> [What you will do]: Print nothing except the lines of the listing below from the line with "Nothing here was" to the line with "Solution: The prediction", each exactly as written, both ends included.

::::::

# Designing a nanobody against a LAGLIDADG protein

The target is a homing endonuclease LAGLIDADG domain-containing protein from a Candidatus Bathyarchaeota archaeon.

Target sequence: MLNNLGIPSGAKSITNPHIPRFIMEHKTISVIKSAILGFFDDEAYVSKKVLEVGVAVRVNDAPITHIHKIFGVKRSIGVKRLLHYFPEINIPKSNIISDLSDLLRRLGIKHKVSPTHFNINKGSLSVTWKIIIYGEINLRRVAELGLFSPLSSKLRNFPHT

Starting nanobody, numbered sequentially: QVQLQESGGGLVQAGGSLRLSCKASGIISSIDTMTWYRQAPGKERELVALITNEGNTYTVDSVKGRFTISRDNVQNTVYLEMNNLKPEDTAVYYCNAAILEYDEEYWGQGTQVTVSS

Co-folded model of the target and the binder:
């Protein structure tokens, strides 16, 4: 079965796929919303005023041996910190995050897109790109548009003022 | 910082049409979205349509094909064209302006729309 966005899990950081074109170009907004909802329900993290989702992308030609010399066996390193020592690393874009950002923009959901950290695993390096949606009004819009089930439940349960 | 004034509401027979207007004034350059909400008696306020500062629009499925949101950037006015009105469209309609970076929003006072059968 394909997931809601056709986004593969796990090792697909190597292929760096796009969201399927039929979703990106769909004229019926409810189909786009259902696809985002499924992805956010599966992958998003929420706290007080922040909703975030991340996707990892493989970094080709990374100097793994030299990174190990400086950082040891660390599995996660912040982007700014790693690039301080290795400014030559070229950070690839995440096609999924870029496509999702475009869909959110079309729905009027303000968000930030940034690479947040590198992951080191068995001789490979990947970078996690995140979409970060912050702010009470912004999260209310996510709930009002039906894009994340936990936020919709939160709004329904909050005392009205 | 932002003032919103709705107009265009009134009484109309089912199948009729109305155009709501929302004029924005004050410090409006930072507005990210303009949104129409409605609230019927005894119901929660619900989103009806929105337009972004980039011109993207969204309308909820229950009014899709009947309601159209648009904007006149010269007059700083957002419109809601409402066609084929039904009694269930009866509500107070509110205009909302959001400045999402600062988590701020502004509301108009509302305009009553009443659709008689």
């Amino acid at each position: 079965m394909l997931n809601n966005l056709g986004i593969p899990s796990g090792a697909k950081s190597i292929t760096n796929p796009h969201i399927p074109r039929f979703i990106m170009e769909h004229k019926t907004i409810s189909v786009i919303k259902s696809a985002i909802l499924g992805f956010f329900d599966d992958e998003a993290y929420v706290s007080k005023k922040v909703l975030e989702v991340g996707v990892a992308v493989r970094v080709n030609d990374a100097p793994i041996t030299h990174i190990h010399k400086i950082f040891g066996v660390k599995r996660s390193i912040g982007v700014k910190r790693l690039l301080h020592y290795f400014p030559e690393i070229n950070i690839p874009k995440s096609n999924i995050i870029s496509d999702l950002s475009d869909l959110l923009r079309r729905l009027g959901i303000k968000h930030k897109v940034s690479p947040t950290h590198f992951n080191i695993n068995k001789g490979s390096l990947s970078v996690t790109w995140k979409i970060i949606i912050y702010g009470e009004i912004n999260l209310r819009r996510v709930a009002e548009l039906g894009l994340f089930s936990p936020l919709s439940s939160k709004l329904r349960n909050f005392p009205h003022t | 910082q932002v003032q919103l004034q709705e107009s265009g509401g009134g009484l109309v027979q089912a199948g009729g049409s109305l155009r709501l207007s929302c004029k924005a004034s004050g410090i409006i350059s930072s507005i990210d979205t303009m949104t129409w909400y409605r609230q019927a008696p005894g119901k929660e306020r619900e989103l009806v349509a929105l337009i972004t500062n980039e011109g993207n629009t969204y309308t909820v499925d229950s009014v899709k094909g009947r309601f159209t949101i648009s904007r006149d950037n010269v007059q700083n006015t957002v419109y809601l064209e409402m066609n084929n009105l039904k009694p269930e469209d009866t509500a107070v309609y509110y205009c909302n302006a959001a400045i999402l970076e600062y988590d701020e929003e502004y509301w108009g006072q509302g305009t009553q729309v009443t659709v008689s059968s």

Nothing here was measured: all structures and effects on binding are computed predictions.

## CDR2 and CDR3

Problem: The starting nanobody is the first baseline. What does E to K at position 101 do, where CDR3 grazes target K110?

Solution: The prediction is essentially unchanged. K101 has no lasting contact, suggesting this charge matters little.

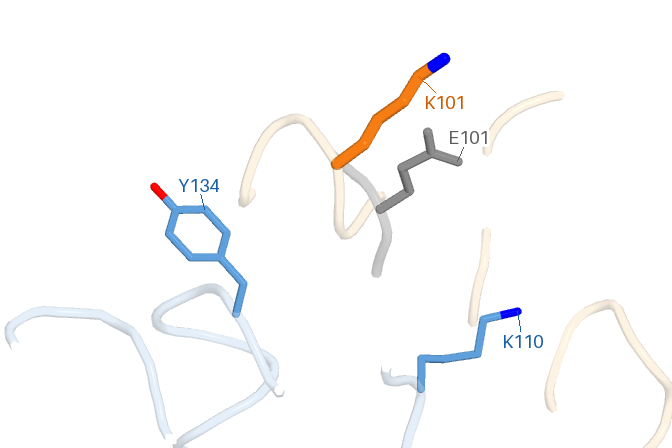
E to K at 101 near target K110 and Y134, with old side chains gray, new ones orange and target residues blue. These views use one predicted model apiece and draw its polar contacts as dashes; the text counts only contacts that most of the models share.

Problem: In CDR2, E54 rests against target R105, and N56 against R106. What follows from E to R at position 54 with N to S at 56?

::::::

> [Result for this exercise]:
Nothing here was measured: all structures and effects on binding are computed predictions.

## CDR2 and CDR3

Problem: The starting nanobody is the first baseline. What does E to K at position 101 do, where CDR3 grazes target K110?

Solution: The prediction is essentially unchanged. K101 has no lasting contact, suggesting this charge matters little.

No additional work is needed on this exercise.